(Collected data)
- Opening Delimiter -

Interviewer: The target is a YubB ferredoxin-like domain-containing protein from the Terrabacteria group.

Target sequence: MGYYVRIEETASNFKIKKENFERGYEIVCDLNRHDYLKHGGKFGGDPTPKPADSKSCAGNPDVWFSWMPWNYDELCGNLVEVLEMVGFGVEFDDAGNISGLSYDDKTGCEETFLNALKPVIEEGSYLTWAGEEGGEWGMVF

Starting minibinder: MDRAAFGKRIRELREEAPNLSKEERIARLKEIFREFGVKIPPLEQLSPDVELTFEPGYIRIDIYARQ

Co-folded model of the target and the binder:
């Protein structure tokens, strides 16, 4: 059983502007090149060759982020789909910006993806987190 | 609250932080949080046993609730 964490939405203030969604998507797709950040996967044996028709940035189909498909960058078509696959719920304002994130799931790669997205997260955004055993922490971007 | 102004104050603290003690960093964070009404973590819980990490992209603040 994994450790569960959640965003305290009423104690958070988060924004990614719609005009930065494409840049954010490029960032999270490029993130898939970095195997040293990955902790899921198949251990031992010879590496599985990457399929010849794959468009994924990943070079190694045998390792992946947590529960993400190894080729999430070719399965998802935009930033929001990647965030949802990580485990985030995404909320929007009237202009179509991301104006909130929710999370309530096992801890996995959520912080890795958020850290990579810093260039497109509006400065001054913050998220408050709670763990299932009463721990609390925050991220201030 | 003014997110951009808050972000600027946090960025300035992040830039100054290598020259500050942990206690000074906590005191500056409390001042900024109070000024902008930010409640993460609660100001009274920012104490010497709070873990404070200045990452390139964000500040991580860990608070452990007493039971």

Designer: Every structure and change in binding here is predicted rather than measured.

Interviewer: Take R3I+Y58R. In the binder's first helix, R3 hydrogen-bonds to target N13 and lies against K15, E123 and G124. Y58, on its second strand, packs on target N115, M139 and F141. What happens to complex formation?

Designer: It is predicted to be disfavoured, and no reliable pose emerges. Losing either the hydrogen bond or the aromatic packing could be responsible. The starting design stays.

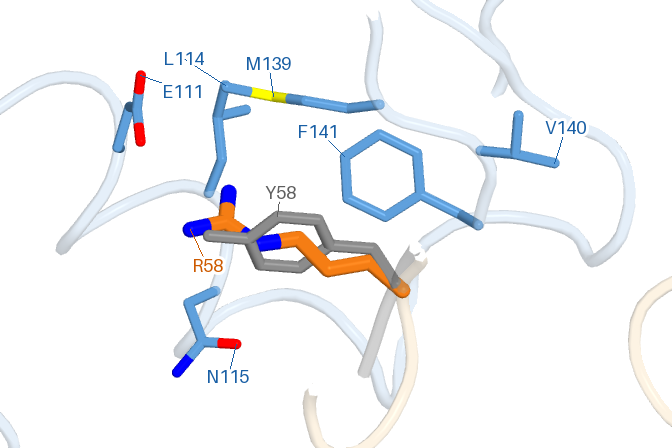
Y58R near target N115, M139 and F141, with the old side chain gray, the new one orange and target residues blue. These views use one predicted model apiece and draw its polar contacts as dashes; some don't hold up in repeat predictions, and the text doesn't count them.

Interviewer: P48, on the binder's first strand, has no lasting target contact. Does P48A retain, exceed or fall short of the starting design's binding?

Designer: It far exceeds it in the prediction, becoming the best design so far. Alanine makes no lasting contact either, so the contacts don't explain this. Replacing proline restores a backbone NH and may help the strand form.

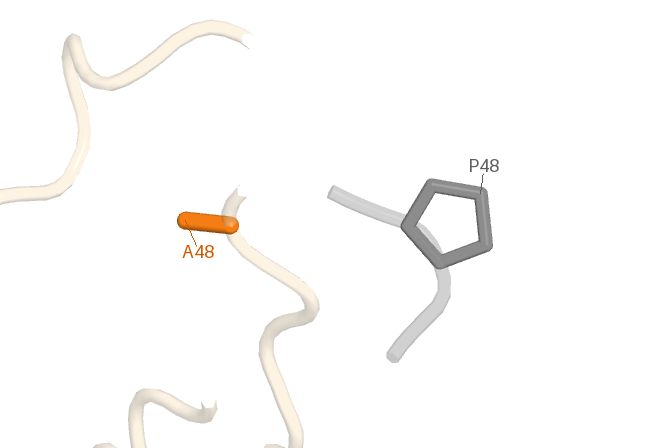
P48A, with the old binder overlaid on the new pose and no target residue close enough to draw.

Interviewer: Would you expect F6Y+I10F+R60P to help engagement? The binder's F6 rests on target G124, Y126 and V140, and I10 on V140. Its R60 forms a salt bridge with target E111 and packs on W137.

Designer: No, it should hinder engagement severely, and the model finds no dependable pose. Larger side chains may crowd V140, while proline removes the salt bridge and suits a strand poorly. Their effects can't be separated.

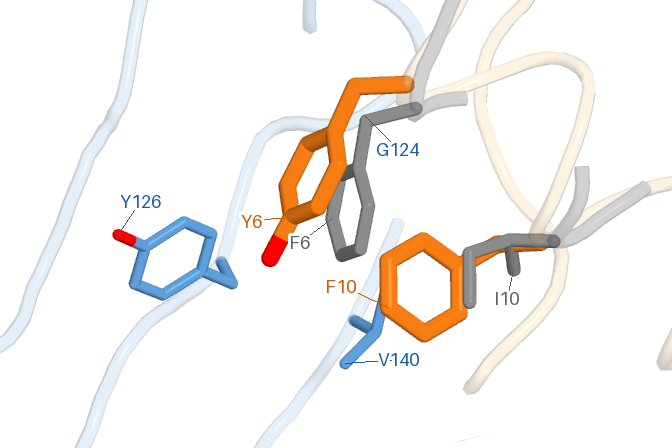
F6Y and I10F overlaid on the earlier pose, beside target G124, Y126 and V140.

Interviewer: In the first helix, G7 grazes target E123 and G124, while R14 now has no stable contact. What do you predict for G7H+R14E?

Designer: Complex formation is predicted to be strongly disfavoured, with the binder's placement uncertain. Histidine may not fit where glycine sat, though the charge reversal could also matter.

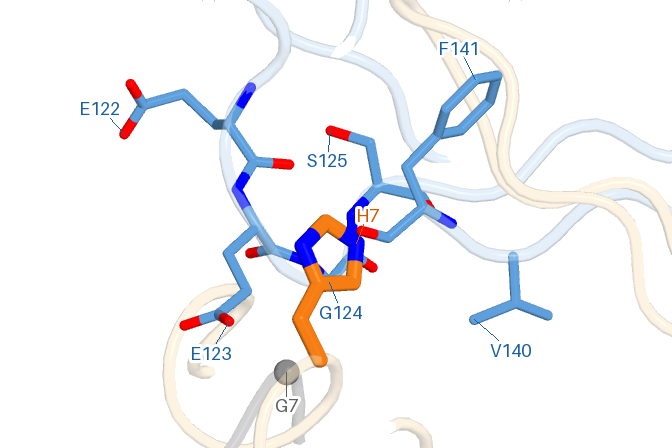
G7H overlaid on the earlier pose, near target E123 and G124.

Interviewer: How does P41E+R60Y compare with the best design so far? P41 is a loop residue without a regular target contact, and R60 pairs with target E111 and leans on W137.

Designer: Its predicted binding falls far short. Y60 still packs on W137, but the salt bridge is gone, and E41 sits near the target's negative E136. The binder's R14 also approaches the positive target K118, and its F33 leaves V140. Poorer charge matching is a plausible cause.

- Closing Delimiter -

> **EXERCISE AIM**
The answer should hold only the lines from the start of the records above through the line containing "Co-folded model of", each set down exactly.

> **TASK RESPONSE**
Interviewer: The target is a YubB ferredoxin-like domain-containing protein from the Terrabacteria group.

Target sequence: MGYYVRIEETASNFKIKKENFERGYEIVCDLNRHDYLKHGGKFGGDPTPKPADSKSCAGNPDVWFSWMPWNYDELCGNLVEVLEMVGFGVEFDDAGNISGLSYDDKTGCEETFLNALKPVIEEGSYLTWAGEEGGEWGMVF

Starting minibinder: MDRAAFGKRIRELREEAPNLSKEERIARLKEIFREFGVKIPPLEQLSPDVELTFEPGYIRIDIYARQ

Co-folded model of the target and the binder:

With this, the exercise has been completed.